• _PROVIDED MATERIAL_:

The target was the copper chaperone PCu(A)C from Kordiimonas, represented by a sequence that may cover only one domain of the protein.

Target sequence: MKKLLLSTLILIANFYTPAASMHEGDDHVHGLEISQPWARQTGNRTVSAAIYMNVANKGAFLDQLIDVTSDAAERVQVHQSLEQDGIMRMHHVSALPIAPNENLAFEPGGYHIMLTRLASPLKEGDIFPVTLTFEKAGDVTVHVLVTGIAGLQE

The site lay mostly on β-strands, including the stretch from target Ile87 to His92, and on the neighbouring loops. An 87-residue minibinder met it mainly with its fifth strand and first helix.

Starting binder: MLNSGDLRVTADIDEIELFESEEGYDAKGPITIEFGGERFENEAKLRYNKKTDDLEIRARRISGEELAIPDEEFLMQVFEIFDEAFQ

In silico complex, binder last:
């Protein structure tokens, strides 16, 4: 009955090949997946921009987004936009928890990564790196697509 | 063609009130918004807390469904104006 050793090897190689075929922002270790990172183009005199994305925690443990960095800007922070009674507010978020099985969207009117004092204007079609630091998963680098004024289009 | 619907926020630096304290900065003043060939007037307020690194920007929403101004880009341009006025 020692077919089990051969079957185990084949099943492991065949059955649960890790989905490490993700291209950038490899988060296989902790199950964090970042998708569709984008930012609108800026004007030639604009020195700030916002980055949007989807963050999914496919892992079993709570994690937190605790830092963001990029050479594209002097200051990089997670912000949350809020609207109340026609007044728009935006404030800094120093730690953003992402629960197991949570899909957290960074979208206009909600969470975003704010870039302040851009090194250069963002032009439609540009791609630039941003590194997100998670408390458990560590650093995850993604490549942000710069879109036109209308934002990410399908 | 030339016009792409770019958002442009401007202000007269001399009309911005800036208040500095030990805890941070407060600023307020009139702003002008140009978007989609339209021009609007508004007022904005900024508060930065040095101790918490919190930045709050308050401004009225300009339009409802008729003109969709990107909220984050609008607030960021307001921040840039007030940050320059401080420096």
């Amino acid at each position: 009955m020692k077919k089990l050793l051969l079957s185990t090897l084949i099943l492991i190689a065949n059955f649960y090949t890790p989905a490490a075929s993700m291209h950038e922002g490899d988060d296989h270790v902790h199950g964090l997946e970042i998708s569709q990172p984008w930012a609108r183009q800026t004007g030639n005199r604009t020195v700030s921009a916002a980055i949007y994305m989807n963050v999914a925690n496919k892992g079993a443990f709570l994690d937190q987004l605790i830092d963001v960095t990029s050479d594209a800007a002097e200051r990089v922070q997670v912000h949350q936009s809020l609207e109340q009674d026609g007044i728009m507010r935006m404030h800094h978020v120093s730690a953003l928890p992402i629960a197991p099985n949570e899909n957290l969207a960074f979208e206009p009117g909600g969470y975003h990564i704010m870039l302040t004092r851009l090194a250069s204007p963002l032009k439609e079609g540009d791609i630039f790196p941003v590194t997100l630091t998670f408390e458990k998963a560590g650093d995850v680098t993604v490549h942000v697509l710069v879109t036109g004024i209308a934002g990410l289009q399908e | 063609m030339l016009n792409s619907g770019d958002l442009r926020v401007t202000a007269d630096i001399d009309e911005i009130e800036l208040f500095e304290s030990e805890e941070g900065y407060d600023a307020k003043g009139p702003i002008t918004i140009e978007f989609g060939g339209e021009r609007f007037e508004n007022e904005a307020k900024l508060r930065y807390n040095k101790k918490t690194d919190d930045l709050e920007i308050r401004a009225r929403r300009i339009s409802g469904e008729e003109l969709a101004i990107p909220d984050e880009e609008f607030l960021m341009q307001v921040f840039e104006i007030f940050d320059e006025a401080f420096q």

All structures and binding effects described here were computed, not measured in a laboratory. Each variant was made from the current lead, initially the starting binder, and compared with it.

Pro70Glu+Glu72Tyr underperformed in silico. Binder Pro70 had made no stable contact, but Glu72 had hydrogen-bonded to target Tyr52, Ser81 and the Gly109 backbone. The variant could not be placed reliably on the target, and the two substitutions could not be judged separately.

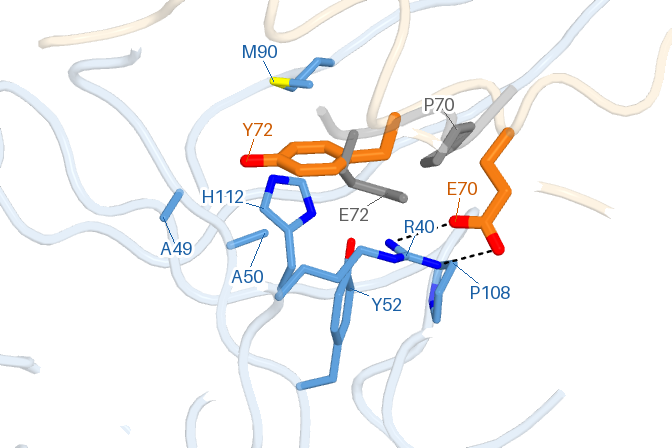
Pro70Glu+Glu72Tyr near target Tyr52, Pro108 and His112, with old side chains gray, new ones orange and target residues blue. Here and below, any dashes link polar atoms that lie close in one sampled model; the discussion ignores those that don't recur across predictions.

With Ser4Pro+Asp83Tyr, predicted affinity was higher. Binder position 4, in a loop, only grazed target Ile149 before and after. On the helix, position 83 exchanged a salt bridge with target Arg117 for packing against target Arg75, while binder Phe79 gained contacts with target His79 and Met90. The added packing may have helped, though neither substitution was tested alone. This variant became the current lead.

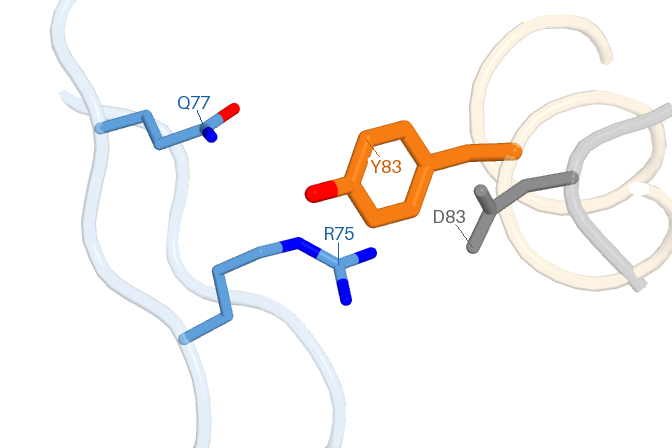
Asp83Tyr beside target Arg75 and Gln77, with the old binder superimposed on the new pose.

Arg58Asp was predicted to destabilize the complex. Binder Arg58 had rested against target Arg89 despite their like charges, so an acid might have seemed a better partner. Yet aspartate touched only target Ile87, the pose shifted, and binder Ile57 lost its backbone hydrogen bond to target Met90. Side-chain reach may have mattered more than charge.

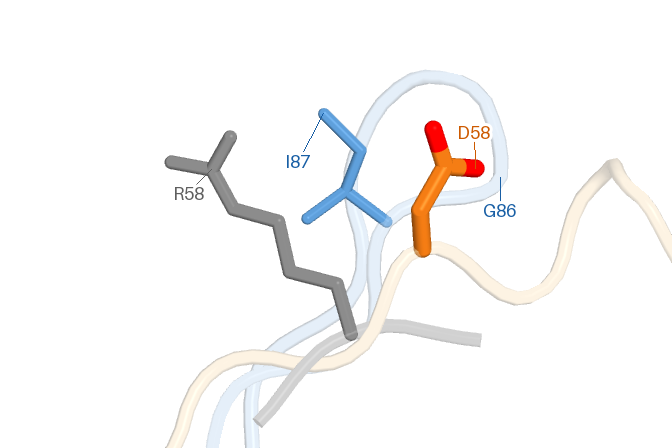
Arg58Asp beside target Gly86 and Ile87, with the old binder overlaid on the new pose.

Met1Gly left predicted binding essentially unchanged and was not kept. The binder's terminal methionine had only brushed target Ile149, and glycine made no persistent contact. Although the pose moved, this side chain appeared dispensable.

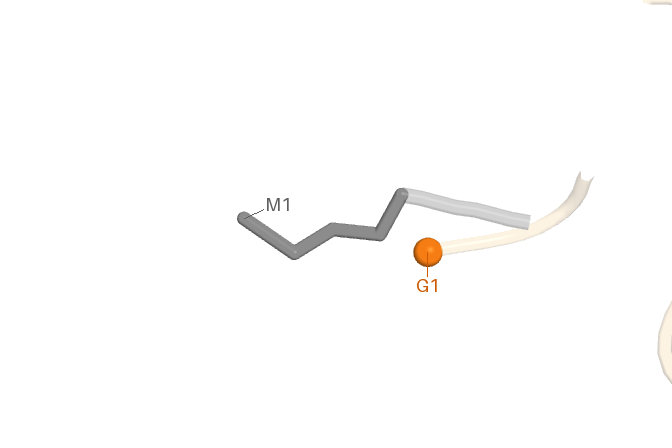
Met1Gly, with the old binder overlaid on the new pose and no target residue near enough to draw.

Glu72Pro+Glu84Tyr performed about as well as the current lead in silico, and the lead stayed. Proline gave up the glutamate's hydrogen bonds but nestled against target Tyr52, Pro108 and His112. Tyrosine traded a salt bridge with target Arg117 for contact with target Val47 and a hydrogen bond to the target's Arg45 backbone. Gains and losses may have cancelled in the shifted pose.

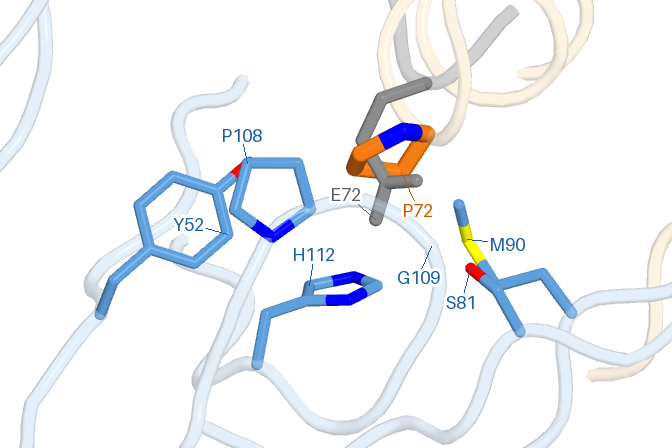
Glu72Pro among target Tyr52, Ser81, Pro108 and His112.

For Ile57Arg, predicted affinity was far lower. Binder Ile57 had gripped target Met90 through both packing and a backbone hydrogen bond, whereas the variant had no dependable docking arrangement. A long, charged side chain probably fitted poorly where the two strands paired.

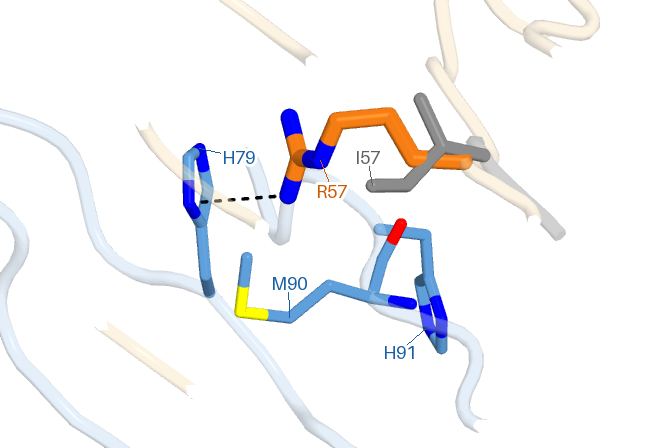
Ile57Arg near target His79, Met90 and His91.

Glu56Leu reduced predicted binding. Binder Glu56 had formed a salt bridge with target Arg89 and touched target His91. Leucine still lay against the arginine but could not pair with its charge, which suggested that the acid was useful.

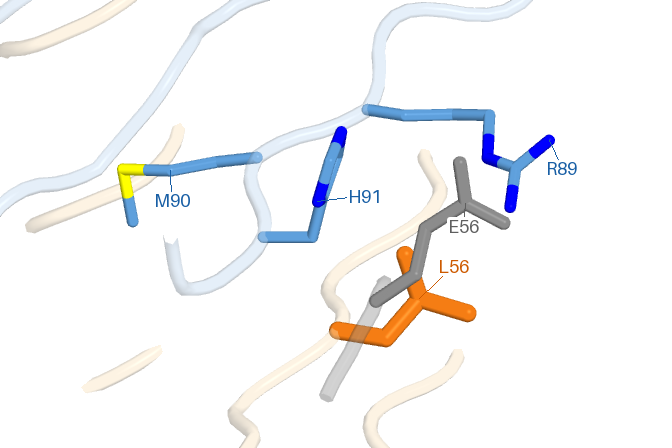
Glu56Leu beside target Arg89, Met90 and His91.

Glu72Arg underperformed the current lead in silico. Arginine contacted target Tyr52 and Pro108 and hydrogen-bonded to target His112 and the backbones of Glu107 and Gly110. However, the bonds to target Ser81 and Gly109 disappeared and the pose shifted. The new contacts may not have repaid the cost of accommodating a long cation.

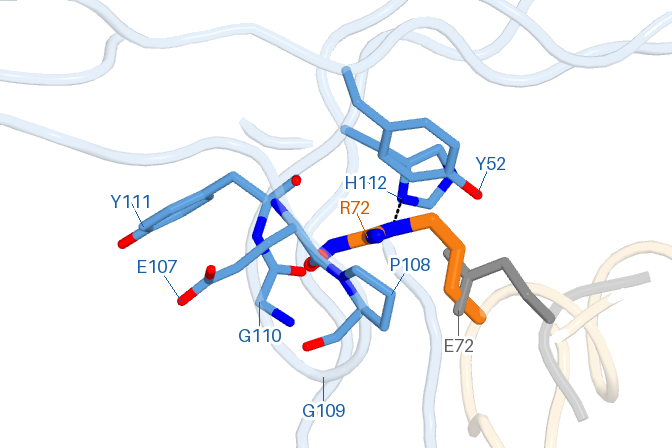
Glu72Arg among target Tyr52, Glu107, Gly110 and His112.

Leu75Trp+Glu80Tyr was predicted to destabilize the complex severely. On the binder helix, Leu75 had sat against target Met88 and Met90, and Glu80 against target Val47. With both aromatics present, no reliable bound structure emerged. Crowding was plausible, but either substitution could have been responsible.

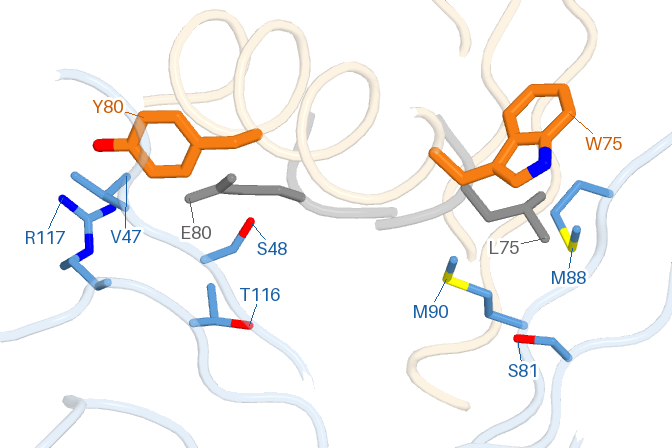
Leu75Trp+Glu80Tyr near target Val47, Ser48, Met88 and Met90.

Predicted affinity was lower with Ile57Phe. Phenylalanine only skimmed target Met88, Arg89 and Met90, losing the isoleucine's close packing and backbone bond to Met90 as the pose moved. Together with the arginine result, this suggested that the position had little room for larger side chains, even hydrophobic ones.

• _INSTRUCTIONS FOR THE TASK_:
Nothing beyond the lines from the start of the entries through the line with "In silico complex, binder" should appear. Repeat those lines exactly, both ends included.

• _WRITTEN ANSWER_:
The target was the copper chaperone PCu(A)C from Kordiimonas, represented by a sequence that may cover only one domain of the protein.

Target sequence: MKKLLLSTLILIANFYTPAASMHEGDDHVHGLEISQPWARQTGNRTVSAAIYMNVANKGAFLDQLIDVTSDAAERVQVHQSLEQDGIMRMHHVSALPIAPNENLAFEPGGYHIMLTRLASPLKEGDIFPVTLTFEKAGDVTVHVLVTGIAGLQE

The site lay mostly on β-strands, including the stretch from target Ile87 to His92, and on the neighbouring loops. An 87-residue minibinder met it mainly with its fifth strand and first helix.

Starting binder: MLNSGDLRVTADIDEIELFESEEGYDAKGPITIEFGGERFENEAKLRYNKKTDDLEIRARRISGEELAIPDEEFLMQVFEIFDEAFQ

In silico complex, binder last:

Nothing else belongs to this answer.